→ YOUR ASSIGNMENT
Which lines of the data hold the word "MPDLLQTGSDWLADQLKTHASRQVVYRRGALQVAVQATVGRTLLKLDDGYGGVRMEWTDRDFLIQAADLVLGSTPTLPERGDLIRETQGAKTFVYEVMAPGKEPPWRWSDVFRKVLRIHTKQVGIE"? Copy all of them.
[[ THE INPUT open ]]
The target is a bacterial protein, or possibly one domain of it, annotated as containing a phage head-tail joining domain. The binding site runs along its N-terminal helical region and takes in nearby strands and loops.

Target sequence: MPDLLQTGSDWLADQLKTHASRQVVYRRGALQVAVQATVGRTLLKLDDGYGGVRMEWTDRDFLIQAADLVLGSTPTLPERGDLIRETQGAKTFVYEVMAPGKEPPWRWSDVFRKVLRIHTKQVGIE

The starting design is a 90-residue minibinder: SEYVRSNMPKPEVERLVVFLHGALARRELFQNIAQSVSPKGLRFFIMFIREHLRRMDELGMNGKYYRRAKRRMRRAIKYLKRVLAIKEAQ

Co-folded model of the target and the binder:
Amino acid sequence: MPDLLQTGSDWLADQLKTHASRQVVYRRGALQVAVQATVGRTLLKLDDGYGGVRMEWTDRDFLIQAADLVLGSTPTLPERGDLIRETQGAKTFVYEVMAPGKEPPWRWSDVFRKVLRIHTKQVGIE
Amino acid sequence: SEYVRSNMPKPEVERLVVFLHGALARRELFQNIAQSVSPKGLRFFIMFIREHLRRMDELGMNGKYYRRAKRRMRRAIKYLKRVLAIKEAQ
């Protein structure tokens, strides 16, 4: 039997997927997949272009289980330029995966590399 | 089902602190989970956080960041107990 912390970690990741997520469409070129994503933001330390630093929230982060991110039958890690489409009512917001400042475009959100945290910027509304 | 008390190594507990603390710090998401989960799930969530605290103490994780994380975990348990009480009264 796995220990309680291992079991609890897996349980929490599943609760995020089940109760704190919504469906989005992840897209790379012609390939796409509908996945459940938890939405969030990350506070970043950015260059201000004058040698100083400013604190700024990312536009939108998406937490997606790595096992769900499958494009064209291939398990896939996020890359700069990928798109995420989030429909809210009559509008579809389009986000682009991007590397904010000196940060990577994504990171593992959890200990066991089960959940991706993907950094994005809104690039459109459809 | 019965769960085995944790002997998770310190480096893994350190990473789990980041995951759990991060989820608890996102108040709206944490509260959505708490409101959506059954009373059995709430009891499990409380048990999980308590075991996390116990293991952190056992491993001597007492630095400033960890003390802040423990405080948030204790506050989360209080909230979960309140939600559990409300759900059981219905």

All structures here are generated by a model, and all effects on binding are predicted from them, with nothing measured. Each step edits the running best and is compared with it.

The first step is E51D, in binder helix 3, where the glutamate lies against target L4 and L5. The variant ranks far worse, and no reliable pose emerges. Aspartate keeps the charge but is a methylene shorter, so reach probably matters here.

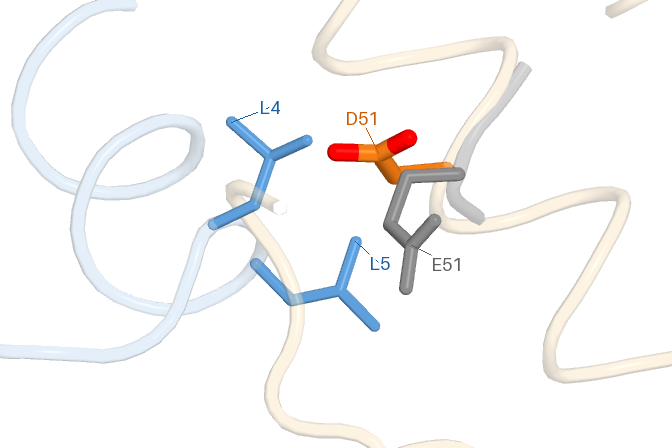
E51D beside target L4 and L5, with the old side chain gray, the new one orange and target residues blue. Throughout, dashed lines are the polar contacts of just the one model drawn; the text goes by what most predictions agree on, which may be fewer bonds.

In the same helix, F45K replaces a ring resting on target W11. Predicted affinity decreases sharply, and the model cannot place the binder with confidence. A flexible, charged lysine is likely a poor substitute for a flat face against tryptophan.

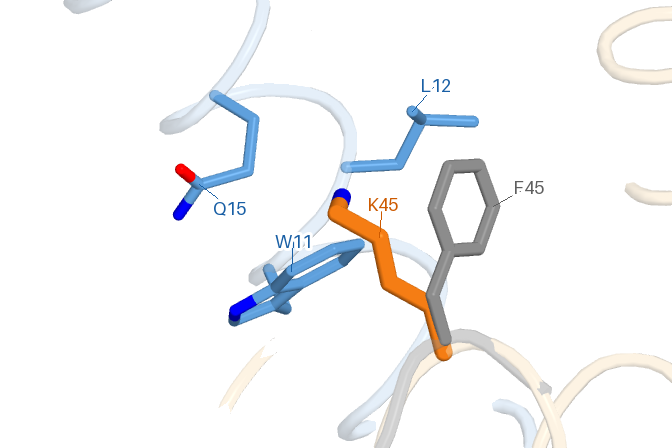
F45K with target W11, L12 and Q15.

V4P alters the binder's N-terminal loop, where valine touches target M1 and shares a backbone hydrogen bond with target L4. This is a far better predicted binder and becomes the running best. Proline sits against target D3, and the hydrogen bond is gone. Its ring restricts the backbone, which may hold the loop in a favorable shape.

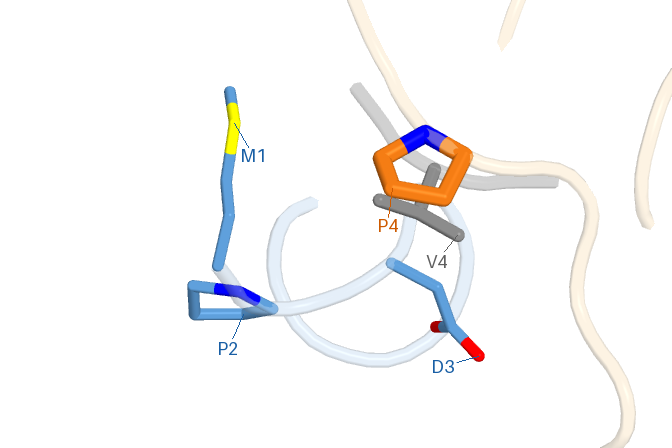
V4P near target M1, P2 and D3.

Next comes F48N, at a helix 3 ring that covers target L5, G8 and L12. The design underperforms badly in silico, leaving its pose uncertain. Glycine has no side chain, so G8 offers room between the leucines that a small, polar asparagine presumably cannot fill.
[[ THE INPUT closed ]]
→ FINISHED TASK
Target sequence: MPDLLQTGSDWLADQLKTHASRQVVYRRGALQVAVQATVGRTLLKLDDGYGGVRMEWTDRDFLIQAADLVLGSTPTLPERGDLIRETQGAKTFVYEVMAPGKEPPWRWSDVFRKVLRIHTKQVGIE
Amino acid sequence: MPDLLQTGSDWLADQLKTHASRQVVYRRGALQVAVQATVGRTLLKLDDGYGGVRMEWTDRDFLIQAADLVLGSTPTLPERGDLIRETQGAKTFVYEVMAPGKEPPWRWSDVFRKVLRIHTKQVGIE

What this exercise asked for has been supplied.